Washington’s stake in that outcome is also considerable. Many of Boris Yeltsin’s political opponents are outraged at the cover-up that took place this summer. They believe that had the Russian public known the real extent of the president’s illness, Zyuganov, his communist rival, would have won the election. They’re also convinced Washington knew the exact extent of Yeltsin’s heart troubles (they cite Vice President Al Gore’s close working relationship with Russian Prime Minister Viktor Chernomyrdin) and was thus complicit in the cover-up. In the eyes of many communists and Russian nationalists, that alone is proof that the West was not interested in a free and fair election–just a Yeltsin victory.

Not so, says the Clinton administration. U.S. intelligence agencies insist they were groping around pretty much like everyone else. ““You had to be careful,’’ one CIA official told NEWSWEEK–““it [got] close to guesswork.’’ The confusion wasn’t entirely accidental. Yeltsin’s political foes were run- ning a disinformation campaign about his health. ““They knew U.S. intelligence was interested,’’ said the CIA official. ““They would put stuff out on the street [for American intelligence to pick up].’’ In the months before the summer election, U.S. analysts had spent countless hours trying to get a sense of the president’s overall condition–with particular emphasis on his perceived drinking problem. Doctors pored over videos, examining Yeltsin’s skin color, the whites of his eyes, looking at whether his hands shook or his speech was slurred. Sources say now that no one drew any firm conclusions.

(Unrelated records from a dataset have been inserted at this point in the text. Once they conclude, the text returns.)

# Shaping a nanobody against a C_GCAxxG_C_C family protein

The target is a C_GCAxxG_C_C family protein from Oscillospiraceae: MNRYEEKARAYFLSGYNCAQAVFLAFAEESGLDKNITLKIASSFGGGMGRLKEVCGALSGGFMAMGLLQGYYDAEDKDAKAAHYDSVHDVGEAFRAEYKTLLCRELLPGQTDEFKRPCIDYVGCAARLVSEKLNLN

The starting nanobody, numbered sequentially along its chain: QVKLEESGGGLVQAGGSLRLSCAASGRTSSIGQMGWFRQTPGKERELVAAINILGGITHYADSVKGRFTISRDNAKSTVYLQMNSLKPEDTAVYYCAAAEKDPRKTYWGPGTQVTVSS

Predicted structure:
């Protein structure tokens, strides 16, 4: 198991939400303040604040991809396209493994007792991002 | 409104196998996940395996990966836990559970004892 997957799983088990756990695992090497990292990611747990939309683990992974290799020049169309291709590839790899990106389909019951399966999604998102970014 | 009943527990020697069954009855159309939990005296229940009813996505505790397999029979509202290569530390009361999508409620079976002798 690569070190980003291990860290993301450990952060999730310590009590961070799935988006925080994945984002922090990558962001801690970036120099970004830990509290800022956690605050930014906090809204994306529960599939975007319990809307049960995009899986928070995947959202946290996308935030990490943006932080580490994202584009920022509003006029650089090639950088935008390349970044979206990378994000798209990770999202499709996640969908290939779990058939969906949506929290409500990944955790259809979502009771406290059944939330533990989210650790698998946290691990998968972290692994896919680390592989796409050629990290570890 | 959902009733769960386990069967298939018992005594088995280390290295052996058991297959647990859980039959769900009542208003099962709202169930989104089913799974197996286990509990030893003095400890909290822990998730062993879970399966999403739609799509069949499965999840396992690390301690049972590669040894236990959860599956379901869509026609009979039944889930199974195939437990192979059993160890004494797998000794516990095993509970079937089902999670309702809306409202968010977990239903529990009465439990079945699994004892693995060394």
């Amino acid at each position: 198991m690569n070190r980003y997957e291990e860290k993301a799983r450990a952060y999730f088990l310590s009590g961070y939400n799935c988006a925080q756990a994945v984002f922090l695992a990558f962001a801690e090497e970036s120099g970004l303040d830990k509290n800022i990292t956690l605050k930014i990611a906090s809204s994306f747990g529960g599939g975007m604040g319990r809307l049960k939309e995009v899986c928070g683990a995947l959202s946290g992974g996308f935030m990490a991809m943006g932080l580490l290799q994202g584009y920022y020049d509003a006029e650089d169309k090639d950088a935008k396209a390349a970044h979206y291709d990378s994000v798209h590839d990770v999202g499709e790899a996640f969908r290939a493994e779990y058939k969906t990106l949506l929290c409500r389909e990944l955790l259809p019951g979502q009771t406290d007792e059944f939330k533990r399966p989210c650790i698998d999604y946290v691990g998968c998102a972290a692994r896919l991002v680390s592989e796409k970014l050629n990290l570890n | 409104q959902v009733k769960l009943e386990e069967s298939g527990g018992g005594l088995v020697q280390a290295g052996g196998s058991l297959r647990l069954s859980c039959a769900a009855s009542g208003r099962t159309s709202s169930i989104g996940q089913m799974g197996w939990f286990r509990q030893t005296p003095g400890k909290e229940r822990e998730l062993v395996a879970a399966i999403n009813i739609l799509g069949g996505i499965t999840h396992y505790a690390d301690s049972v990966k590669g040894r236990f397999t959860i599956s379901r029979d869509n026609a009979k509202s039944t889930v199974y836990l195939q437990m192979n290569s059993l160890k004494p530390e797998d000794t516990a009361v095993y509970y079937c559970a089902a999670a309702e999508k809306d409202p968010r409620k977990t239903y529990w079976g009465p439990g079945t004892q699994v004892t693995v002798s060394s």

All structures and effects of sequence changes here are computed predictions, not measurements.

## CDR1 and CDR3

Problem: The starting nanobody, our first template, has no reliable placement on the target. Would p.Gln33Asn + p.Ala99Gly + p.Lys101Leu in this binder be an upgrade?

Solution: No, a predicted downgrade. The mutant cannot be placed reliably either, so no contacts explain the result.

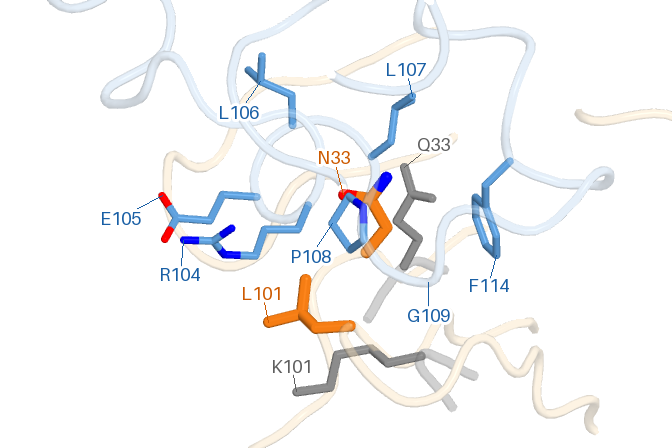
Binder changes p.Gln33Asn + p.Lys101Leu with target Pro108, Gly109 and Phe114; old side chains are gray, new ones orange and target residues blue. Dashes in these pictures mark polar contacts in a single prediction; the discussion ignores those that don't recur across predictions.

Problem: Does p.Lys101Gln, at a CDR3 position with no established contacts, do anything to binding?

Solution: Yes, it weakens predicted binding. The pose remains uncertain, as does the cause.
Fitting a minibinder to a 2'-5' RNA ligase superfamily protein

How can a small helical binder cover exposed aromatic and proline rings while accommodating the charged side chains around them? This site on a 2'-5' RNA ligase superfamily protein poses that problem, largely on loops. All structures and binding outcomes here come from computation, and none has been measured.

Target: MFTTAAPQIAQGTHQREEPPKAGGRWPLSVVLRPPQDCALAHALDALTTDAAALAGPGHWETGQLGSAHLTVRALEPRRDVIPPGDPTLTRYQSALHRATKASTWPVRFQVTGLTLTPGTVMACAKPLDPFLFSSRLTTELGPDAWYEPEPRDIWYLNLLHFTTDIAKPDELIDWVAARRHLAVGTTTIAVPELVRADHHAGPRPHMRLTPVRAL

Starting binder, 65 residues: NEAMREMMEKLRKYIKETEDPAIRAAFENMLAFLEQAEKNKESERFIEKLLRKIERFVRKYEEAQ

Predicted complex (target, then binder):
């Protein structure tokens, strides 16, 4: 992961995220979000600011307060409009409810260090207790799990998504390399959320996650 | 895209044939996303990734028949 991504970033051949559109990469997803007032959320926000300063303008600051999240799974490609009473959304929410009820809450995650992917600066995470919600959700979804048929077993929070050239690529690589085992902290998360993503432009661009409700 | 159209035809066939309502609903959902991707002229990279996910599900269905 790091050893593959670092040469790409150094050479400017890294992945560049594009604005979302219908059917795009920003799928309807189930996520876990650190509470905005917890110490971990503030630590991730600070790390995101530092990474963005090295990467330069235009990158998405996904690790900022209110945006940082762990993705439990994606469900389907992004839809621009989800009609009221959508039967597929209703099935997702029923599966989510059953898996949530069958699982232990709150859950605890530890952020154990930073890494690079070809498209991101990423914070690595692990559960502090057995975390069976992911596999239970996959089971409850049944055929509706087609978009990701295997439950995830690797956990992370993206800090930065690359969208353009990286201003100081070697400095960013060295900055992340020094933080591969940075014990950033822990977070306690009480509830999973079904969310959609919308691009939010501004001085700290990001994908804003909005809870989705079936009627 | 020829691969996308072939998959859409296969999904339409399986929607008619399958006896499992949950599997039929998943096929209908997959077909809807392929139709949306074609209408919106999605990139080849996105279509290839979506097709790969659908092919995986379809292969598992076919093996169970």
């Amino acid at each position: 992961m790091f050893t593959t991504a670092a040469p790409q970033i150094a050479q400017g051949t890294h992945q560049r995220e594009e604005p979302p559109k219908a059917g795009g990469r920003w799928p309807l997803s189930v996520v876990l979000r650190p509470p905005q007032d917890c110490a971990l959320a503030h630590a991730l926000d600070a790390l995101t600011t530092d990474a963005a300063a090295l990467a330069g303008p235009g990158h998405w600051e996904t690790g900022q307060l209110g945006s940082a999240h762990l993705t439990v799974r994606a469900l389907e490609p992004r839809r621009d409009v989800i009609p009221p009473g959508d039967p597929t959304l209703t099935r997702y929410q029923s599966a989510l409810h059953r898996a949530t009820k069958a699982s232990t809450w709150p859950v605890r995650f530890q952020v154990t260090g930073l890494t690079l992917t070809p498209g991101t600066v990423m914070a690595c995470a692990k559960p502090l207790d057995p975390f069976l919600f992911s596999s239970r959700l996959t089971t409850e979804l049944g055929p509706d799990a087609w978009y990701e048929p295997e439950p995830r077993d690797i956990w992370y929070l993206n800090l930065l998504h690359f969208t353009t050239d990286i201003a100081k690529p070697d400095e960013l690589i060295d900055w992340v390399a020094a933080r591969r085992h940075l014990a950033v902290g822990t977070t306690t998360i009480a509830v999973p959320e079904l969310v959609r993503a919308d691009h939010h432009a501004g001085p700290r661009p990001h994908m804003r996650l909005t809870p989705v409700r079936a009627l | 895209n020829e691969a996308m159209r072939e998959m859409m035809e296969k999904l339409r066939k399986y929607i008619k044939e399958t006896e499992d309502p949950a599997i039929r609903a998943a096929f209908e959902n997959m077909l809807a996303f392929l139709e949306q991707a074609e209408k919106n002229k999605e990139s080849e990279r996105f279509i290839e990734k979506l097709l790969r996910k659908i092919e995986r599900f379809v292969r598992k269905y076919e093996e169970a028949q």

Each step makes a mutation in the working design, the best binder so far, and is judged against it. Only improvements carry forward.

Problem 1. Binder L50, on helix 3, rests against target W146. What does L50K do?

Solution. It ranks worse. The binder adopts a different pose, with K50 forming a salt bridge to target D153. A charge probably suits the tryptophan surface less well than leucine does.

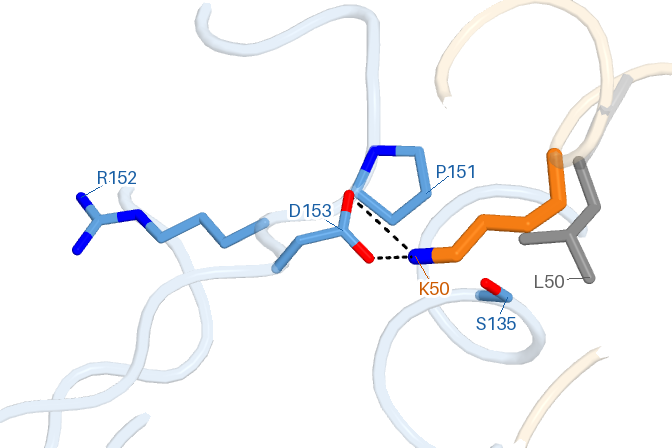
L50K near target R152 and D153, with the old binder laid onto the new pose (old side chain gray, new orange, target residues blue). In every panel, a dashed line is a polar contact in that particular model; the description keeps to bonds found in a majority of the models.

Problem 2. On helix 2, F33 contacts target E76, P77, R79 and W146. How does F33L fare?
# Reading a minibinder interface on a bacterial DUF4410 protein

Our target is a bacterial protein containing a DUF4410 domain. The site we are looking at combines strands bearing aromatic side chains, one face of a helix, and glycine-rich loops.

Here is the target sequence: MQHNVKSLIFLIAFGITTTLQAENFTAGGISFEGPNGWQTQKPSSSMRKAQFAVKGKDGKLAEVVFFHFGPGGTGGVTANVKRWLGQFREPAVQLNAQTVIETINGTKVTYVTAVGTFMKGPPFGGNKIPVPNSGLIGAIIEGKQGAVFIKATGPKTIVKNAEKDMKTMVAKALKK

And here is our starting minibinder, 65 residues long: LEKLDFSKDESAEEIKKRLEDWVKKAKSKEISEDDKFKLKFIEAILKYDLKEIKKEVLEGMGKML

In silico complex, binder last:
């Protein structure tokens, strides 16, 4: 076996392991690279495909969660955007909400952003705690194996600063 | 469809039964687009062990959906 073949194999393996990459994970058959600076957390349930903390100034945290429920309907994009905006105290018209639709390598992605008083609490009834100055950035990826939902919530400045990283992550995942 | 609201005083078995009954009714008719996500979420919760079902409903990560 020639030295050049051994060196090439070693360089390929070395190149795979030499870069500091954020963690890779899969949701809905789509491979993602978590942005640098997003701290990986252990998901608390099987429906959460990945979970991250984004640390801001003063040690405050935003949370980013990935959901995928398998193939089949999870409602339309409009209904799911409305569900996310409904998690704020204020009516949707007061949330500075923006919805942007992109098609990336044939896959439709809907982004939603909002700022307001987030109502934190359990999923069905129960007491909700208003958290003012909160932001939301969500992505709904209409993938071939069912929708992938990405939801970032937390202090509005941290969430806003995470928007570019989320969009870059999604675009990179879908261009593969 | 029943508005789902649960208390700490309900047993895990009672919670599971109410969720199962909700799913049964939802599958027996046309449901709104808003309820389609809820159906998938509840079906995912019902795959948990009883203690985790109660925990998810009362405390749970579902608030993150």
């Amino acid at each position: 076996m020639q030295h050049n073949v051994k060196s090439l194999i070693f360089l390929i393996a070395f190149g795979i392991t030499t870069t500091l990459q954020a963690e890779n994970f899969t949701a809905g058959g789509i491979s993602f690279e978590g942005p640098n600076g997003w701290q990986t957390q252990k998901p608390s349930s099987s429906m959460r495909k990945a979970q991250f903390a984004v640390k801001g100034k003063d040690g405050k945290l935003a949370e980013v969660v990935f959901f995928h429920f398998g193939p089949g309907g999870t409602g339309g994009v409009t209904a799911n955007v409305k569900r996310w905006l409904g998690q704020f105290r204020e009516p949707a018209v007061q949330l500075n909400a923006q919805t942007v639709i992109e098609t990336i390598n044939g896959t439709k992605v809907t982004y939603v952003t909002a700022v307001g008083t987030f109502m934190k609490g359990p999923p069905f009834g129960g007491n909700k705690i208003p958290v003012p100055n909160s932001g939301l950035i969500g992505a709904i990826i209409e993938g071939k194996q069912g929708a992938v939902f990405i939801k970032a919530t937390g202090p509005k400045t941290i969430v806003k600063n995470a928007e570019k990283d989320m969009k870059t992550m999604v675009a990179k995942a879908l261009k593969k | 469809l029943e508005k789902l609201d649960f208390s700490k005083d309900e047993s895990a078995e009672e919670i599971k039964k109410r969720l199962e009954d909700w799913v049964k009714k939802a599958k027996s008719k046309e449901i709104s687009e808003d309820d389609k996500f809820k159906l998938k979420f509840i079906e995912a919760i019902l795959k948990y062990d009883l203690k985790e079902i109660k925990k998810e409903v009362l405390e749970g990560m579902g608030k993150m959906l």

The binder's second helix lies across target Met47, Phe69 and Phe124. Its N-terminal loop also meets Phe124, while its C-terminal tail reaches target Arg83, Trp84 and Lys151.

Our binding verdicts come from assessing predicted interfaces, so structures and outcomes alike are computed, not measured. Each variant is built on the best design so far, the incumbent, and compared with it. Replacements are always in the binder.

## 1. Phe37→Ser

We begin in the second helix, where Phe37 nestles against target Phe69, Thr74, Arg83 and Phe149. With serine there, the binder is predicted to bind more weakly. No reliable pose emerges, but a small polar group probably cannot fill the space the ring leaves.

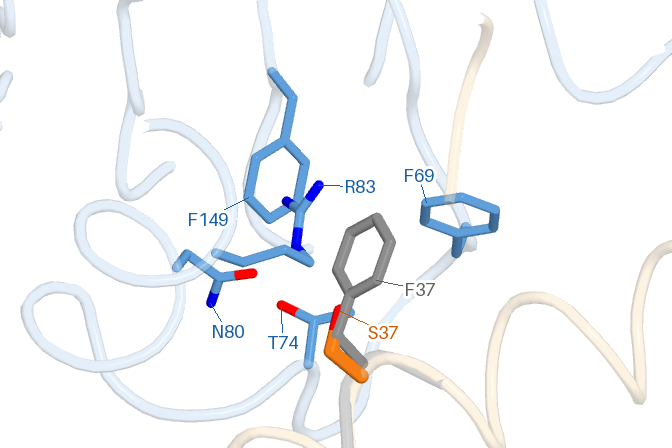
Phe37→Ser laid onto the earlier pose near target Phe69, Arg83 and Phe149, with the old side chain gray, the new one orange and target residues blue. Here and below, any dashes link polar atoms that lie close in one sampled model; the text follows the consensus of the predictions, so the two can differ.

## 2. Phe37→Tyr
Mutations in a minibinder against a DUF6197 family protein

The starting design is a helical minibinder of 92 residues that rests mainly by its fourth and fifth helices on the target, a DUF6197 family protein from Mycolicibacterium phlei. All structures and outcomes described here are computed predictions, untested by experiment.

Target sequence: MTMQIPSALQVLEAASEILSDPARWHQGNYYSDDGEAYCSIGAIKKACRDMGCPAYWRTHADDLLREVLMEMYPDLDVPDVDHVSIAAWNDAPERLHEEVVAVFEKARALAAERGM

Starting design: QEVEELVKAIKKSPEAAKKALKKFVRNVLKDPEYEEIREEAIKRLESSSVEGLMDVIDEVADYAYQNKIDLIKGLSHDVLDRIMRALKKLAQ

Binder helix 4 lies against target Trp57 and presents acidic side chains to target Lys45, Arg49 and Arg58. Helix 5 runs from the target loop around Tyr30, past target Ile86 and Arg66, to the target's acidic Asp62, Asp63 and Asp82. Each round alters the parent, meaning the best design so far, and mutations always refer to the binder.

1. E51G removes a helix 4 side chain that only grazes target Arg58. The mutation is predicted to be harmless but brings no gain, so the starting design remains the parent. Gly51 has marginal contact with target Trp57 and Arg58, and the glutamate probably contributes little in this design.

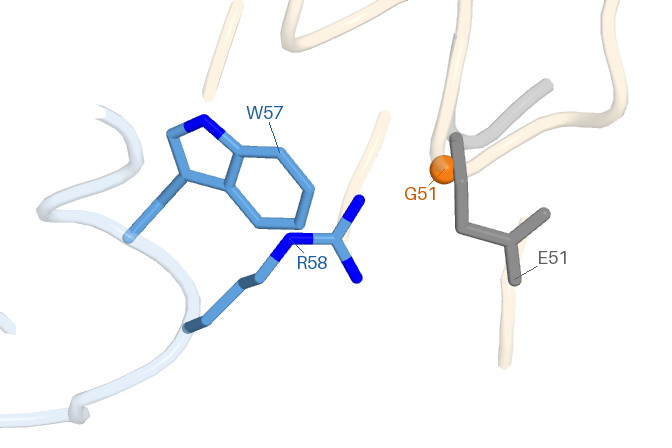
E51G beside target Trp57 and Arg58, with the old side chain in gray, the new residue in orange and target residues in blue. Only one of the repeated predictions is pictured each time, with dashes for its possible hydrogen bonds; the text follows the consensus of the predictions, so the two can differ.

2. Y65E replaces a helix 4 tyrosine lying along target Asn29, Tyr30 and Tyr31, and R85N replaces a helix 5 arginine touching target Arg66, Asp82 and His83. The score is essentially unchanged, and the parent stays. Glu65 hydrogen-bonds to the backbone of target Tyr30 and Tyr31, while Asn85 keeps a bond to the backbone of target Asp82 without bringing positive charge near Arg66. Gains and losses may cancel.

To the contrary, CIA officials say that despite several instances in which Yeltsin appeared drunk publicly, the agency always maintained that there is no concrete evidence that he suffers from any serious liver or kidney problems. So when Dr. DeBakey said much the same thing last Wednesday, ““I wanted to stand up and clap,’’ one intelligence source in Washington said.

But when Yeltsin disappeared between the first round and the runoff election last July, Washington insists it was in the dark about just how sick he was. ““I mean, it was clear he had more than a cold,’’ says one official, but how much more, he says, no one really knew. Officials speculated about an angina attack brought on by the stress of the campaign; they phoned around to outside cardiologists, hoping someone had some insight. But in the end, they concede, they knew much less than what DeBakey revealed last week.

The intense medical watch on Boris Yeltsin hardly ends now. Before leaving Moscow Friday, DeBakey acknowledged that the risk of still another heart attack exists–““it always does when you have coronary-artery disease of this kind.’’ He also conceded it is possible that the date of the operation could be moved up should Yeltsin’s current, relatively stable condition change.

Then there are those matters outside the president’s hospital room–the affairs of state that he is supposed to attend to. Moscow needs to get through what Lebed warned could be a ““hot autumn’’ unless the deepening morale problems in the military are addressed. The devilishly complex details of the peace deal in the breakaway republic of Chechnya also must be negotiated. Energy workers in the Far East are on strike for lack of back pay; the economy nationwide appears to be weakening. Boris Yeltsin ran so hard for the presidency of Russia that it nearly killed him. Now he needs to work equally hard at recovering–fast.